Perché non posso provare vite diverse,
come se fossero vestiti,
per vedere quale mi sta meglio
e mi dona di più
?”

Vite diverse e lontane da provare e cambiare come fossero vestiti. Abiti colorati o stracci da indossare in un giorno di sole o quando fuori piove. Poter decidere come e quando cambiarsi a seconda di quanto dice l’anima appena svegli.
Quello che chiedeva Sylvia Plath non era poi così assurdo. Avrebbe forse scelto un marito diverso o forse no. Avrebbe comprato una casa più grande o avrebbe tagliato di più i suoi capelli, avrebbe forse sorriso di più.
Non avrebbe di certo cambiato la poesia per nessun’altra cosa al mondo.

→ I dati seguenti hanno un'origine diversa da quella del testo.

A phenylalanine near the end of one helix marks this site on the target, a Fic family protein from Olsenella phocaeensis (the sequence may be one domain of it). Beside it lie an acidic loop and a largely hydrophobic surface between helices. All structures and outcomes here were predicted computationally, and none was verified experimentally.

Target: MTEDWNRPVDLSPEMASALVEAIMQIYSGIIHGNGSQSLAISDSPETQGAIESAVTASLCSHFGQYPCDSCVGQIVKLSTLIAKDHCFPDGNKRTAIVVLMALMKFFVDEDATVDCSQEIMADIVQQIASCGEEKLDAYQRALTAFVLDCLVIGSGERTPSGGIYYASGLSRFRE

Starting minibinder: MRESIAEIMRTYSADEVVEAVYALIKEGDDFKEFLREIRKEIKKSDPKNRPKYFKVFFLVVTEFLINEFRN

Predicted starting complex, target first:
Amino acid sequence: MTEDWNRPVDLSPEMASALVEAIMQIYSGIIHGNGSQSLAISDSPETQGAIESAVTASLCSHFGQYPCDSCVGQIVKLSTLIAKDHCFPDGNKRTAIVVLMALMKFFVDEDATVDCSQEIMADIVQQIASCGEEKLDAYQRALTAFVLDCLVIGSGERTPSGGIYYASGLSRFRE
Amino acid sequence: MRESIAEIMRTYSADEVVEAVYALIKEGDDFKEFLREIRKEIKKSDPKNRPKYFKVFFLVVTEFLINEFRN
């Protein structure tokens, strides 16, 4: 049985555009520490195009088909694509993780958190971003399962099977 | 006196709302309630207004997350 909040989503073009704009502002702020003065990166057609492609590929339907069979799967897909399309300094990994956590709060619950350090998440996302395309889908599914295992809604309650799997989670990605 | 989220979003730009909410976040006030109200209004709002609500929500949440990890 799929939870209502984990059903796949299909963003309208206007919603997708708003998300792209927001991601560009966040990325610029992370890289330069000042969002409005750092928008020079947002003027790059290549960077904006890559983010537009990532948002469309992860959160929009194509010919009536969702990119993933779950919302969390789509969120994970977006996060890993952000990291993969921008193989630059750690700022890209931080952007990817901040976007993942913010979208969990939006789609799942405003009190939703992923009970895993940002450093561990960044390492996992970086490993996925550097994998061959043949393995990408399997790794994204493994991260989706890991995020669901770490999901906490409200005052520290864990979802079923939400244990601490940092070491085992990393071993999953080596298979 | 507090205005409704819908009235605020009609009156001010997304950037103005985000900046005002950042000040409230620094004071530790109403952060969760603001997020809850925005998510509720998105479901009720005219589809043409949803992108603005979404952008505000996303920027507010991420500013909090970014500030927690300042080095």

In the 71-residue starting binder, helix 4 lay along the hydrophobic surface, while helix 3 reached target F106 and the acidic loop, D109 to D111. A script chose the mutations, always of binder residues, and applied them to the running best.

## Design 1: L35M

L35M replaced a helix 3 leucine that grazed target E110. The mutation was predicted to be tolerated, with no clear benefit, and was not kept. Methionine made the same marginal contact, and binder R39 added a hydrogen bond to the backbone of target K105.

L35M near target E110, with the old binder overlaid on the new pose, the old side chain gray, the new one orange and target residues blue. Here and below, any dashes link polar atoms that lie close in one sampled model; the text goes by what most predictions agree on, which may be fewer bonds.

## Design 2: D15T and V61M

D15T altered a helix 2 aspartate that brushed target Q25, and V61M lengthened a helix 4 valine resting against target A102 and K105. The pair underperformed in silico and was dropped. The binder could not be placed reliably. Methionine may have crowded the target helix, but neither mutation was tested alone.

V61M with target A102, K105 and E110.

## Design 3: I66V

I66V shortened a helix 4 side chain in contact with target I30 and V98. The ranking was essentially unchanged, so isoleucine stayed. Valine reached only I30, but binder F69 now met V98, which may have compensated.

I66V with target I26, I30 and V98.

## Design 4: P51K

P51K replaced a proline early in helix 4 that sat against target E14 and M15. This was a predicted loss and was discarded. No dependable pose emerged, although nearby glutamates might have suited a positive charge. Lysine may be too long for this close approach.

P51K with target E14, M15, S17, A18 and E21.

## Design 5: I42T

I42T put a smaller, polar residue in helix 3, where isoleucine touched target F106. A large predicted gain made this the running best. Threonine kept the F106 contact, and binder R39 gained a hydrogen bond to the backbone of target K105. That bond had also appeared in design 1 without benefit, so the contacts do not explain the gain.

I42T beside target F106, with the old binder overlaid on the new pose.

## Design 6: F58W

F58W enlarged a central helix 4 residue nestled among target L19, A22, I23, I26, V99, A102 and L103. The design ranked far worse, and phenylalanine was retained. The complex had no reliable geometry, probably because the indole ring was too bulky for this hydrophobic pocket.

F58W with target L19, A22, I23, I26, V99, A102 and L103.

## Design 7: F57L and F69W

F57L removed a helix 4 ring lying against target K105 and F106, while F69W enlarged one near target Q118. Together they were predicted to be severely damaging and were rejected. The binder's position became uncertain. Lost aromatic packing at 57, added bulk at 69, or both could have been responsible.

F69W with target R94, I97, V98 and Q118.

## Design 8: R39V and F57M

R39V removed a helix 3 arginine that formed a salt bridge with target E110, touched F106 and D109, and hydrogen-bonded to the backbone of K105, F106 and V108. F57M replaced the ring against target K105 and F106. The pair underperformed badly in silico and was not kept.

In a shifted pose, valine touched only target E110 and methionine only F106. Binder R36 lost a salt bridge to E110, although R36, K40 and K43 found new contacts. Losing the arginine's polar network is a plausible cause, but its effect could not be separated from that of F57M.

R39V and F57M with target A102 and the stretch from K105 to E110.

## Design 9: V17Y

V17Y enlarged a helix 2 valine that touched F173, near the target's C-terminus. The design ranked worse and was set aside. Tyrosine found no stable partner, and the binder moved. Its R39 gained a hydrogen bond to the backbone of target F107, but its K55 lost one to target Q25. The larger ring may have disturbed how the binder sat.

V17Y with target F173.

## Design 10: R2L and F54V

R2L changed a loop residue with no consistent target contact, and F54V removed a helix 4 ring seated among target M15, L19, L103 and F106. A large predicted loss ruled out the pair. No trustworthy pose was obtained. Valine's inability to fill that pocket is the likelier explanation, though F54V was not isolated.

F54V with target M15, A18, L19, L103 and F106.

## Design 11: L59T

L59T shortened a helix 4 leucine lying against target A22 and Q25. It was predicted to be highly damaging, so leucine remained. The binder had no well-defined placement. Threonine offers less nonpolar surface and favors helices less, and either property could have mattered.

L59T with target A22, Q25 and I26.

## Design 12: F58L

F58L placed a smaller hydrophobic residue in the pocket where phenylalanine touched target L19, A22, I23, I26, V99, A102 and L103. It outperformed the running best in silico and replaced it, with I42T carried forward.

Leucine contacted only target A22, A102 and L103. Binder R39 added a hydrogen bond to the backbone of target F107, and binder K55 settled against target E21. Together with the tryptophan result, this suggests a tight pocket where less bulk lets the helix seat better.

A raccontare la donna, poetessa e scrittrice, protagonista del suo tempo e anche del nostro, è la mostra “One Life” alla Smithsonian Gallery di Washington. Fino al 20 maggio 2018, per la prima volta Sylvia Plath è protagonista di una esposizione che – all’interno di un museo – racconta la storia e la vita di una delle figure più celebri della letteratura.

Il suo volto – capace anche di sorridere – svelato accanto a quello più cupo che a tutti ha sempre voluto mostrare – nella prima biografia per immagini e oggetti della Plath.
Uno sguardo nella vita personale e nella sua natura dualista (da tutti raccontata, per prima da sé stessa). Attraverso lettere personali, opere d’arte, fotografie di famiglia e oggetti, la mostra racconta l’eterna lotta dell’icona della poesia: alla ricerca costante del proprio sé, di una serenità mai trovata, combattuta tra pressioni sociali e lotte silenziose, vittima (forse) del tempo in cui divenne donna e poetessa, corpo che non è riuscito a rialzarsi schiacciato dalla montagna di nobile sensibilità che portava sulle sue spalle.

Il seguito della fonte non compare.